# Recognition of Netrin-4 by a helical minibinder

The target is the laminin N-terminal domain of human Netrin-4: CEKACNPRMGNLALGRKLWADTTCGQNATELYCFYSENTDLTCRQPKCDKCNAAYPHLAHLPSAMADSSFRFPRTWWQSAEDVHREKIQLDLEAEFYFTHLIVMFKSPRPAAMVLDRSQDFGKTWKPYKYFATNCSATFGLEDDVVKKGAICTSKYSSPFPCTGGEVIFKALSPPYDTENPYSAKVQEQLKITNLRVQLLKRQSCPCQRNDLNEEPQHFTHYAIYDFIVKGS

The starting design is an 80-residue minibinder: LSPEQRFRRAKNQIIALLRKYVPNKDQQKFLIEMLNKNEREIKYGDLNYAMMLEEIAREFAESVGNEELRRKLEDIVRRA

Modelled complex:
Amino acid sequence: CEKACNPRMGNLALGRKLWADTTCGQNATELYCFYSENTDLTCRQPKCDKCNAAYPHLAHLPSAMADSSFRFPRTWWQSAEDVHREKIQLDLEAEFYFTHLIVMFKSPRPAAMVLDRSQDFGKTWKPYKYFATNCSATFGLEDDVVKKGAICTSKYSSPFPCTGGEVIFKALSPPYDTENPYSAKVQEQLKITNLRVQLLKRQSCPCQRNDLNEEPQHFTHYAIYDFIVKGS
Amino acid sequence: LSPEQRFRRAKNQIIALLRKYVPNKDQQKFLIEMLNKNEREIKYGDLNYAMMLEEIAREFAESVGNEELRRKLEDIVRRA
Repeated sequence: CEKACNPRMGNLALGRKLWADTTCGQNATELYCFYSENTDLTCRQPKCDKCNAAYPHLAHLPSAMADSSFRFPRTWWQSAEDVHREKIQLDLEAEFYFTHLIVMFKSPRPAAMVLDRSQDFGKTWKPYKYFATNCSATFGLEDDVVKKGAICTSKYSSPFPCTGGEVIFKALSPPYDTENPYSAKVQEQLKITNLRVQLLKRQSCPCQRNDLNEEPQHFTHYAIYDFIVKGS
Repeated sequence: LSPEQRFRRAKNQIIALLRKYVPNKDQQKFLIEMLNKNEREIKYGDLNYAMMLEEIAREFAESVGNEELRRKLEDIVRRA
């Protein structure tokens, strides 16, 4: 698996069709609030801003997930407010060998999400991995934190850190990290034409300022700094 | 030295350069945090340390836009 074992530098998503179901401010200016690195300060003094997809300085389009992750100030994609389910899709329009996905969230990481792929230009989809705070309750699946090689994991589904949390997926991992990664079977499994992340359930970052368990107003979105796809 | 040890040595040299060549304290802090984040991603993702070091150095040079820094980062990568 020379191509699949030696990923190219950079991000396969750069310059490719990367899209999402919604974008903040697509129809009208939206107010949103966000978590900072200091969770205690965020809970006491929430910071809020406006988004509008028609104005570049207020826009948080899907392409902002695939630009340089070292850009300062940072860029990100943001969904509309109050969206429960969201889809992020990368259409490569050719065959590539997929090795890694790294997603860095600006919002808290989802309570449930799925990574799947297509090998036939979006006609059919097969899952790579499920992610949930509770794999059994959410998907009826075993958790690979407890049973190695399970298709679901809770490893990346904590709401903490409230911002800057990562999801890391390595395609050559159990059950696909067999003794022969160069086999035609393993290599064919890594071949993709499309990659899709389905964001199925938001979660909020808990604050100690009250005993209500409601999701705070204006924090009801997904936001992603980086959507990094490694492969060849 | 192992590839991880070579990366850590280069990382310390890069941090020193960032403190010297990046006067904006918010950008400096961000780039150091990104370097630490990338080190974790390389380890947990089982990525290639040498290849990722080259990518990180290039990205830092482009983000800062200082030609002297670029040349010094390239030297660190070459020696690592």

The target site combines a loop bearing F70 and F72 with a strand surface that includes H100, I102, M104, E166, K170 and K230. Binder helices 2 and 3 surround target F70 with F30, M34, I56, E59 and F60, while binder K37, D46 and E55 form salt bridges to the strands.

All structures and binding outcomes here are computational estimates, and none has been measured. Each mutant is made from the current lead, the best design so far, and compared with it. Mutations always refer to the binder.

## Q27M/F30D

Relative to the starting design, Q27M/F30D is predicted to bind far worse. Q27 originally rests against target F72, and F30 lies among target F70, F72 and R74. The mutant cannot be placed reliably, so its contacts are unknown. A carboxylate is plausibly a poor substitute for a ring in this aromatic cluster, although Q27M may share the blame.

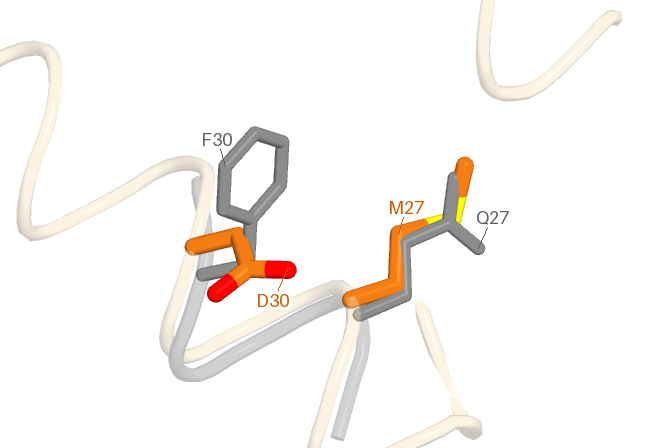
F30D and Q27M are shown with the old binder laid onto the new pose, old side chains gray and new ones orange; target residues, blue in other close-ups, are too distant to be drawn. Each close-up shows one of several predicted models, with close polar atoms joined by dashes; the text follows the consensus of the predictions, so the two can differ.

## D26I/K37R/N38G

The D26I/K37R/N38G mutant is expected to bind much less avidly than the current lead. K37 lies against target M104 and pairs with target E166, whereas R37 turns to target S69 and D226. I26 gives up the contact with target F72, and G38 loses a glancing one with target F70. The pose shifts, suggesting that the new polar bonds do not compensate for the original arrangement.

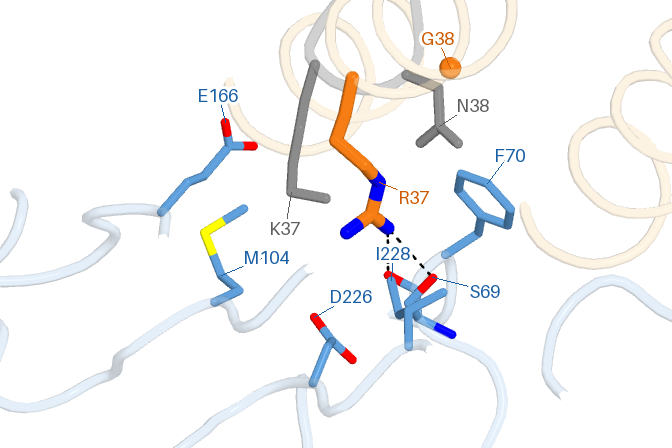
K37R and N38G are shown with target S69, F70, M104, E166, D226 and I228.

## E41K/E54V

________

= Task brief =
Write out, exactly and only, the lines from the one containing "## D26I/K37R/N38G" through the last line of the material above. Pictures do not go in the copy.

= Written answer =
## D26I/K37R/N38G

The D26I/K37R/N38G mutant is expected to bind much less avidly than the current lead. K37 lies against target M104 and pairs with target E166, whereas R37 turns to target S69 and D226. I26 gives up the contact with target F72, and G38 loses a glancing one with target F70. The pose shifts, suggesting that the new polar bonds do not compensate for the original arrangement.

K37R and N38G are shown with target S69, F70, M104, E166, D226 and I228.

## E41K/E54V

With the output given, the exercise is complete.